Because everything in pointer-land is about offsets. When you say:

int array[10];
array[7] = 42;

What you're actually saying in the second line is:

*( &array[0] + 7 ) = 42;

Literally translated as:

* = "what's at"
(
  & = "the address of"
  array[0] = "the first slot in array"
  plus 7
)
set that thing to 42

And if we can add 7 to make the offset point to the right place, we need to be able to have the opposite in place, otherwise we don't have symmetry in our math. If:

&array[0] + 7 == &array[7]

Then, for sanity and symmetry:

&array[7] - &array[0] == 7

So that the answer is the same even on platforms where integers are different lengths.

Say you have an array of 10 integers:

int intArray[10] = { 1, 2, 3, 4, 5, 6, 7, 8, 9, 10 };

Then you take a pointer to intArray:

int *p = intArray;

Then you increment p:

p++;

What you would expect, because p starts at intArray[0], is for the incremented value of p to be intArray[1]. That's why pointer arithmetic works like that. See the code here.

"When you subtract two pointers, as long as they point into the same array, the result is the number of elements separating them"

Check for more here.

This way pointer subtraction behaves is consistent with the behaviour of pointer addition.
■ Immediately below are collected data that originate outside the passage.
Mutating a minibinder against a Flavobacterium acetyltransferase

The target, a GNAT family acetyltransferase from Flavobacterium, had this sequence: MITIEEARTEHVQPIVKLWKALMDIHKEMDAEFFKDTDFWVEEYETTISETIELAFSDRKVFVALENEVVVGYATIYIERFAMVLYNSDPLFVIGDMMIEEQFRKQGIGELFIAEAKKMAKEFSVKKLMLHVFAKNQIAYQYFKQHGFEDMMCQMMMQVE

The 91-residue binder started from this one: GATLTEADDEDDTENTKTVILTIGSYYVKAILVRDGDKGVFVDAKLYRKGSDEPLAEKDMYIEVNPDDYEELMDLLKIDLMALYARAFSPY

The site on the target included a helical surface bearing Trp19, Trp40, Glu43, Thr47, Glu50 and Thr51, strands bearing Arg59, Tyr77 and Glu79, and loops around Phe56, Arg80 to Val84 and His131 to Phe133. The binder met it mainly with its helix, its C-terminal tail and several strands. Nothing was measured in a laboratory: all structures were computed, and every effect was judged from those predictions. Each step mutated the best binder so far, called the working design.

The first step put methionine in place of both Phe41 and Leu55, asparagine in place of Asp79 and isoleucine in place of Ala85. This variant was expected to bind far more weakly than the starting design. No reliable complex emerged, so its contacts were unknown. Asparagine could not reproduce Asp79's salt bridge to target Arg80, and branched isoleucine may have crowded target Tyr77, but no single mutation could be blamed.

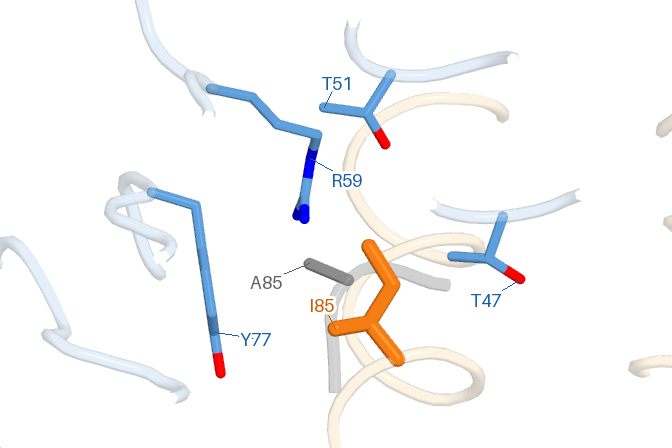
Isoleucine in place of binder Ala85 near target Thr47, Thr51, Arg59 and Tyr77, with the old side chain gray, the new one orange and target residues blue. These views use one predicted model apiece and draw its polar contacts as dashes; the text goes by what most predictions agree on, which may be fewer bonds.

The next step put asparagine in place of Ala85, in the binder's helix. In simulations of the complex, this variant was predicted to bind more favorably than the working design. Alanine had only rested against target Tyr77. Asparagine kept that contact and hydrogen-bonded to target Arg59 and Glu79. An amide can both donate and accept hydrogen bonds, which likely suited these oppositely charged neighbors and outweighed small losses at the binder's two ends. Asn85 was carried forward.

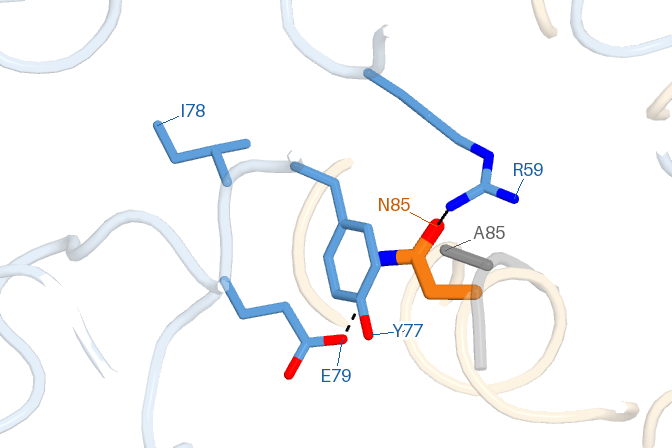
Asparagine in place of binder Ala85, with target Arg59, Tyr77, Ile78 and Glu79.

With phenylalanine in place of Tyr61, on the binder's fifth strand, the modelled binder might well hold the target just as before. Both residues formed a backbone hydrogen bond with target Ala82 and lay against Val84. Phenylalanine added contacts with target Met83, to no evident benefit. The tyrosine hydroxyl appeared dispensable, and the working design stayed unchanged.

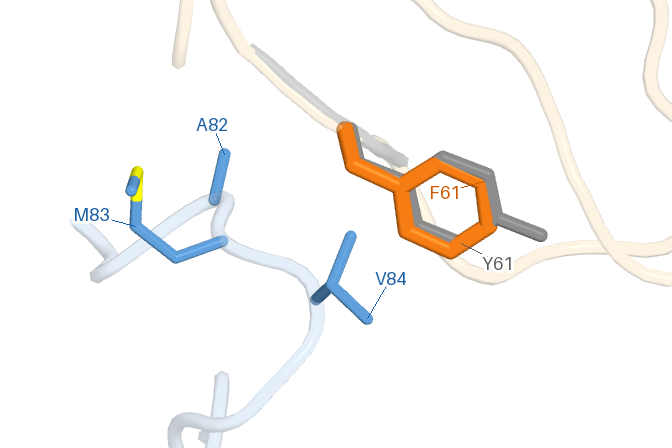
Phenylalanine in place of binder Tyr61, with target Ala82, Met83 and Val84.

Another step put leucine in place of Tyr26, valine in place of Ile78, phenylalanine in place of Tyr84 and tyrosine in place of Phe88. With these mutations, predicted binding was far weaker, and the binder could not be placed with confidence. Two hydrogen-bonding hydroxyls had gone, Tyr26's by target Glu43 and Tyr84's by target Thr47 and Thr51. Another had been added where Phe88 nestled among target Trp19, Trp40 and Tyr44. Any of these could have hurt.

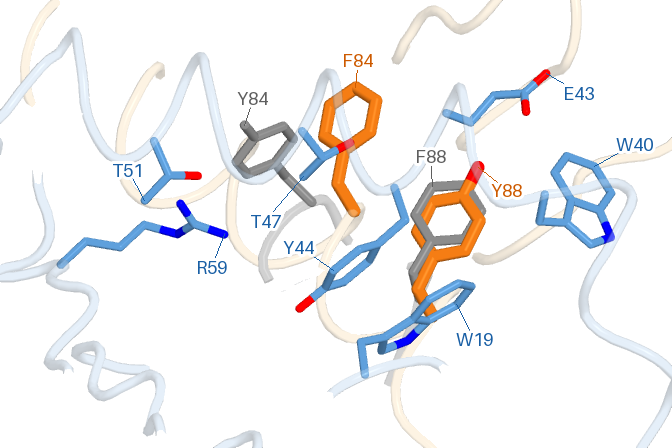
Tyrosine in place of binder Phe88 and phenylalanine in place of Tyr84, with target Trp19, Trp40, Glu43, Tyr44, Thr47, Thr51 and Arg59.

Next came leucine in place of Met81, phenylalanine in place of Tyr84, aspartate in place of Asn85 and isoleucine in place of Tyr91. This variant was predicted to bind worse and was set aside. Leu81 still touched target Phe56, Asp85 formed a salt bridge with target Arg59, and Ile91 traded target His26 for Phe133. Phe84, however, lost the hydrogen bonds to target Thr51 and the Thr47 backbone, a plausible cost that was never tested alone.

It means that p1 + (p2 - p1) == p2 (where p1 and p2 are pointers into the same array).

Pointer addition (adding an integer to a pointer) behaves in a similar way: p1 + 1 gives you the address of the next item in the array, rather than the next byte in the array - which would be a fairly useless and unsafe thing to do.

The language could have been designed so that pointers are added and subtracted the same way as integers, but it would have meant writing pointer arithmetic differently, and having to take into account the size of the type pointed to:

• p2 = p1 + n * sizeof(*p1) instead of p2 = p1 + n
• n = (p2 - p1) / sizeof(*p1) instead of n = p2 - p1

So the result would be code that is longer, and harder to read, and easier to make mistakes in.

When applying arithmetic operations on pointers of a specific type, you always want the resulting pointer to point to a "valid" (meaning the right step size) memory-address relative to the original starting-point. That is a very comfortable way of accessing data in memory independently from the underlying architecture.

If you want to use a different "step-size" you can always cast the pointer to the desired type:

int a = 5;
int* pointer_int = &a;
double* pointer_double = (double*)pointer_int; /* totally useless in that case, but it works */

@fahad Pointer arithmetic goes by the size of the datatype it points.So when ur pointer is of type int you should expect pointer arithmetic in the size of int(4 bytes).Likewise for a char pointer all operations on the pointer will be in terms of 1 byte.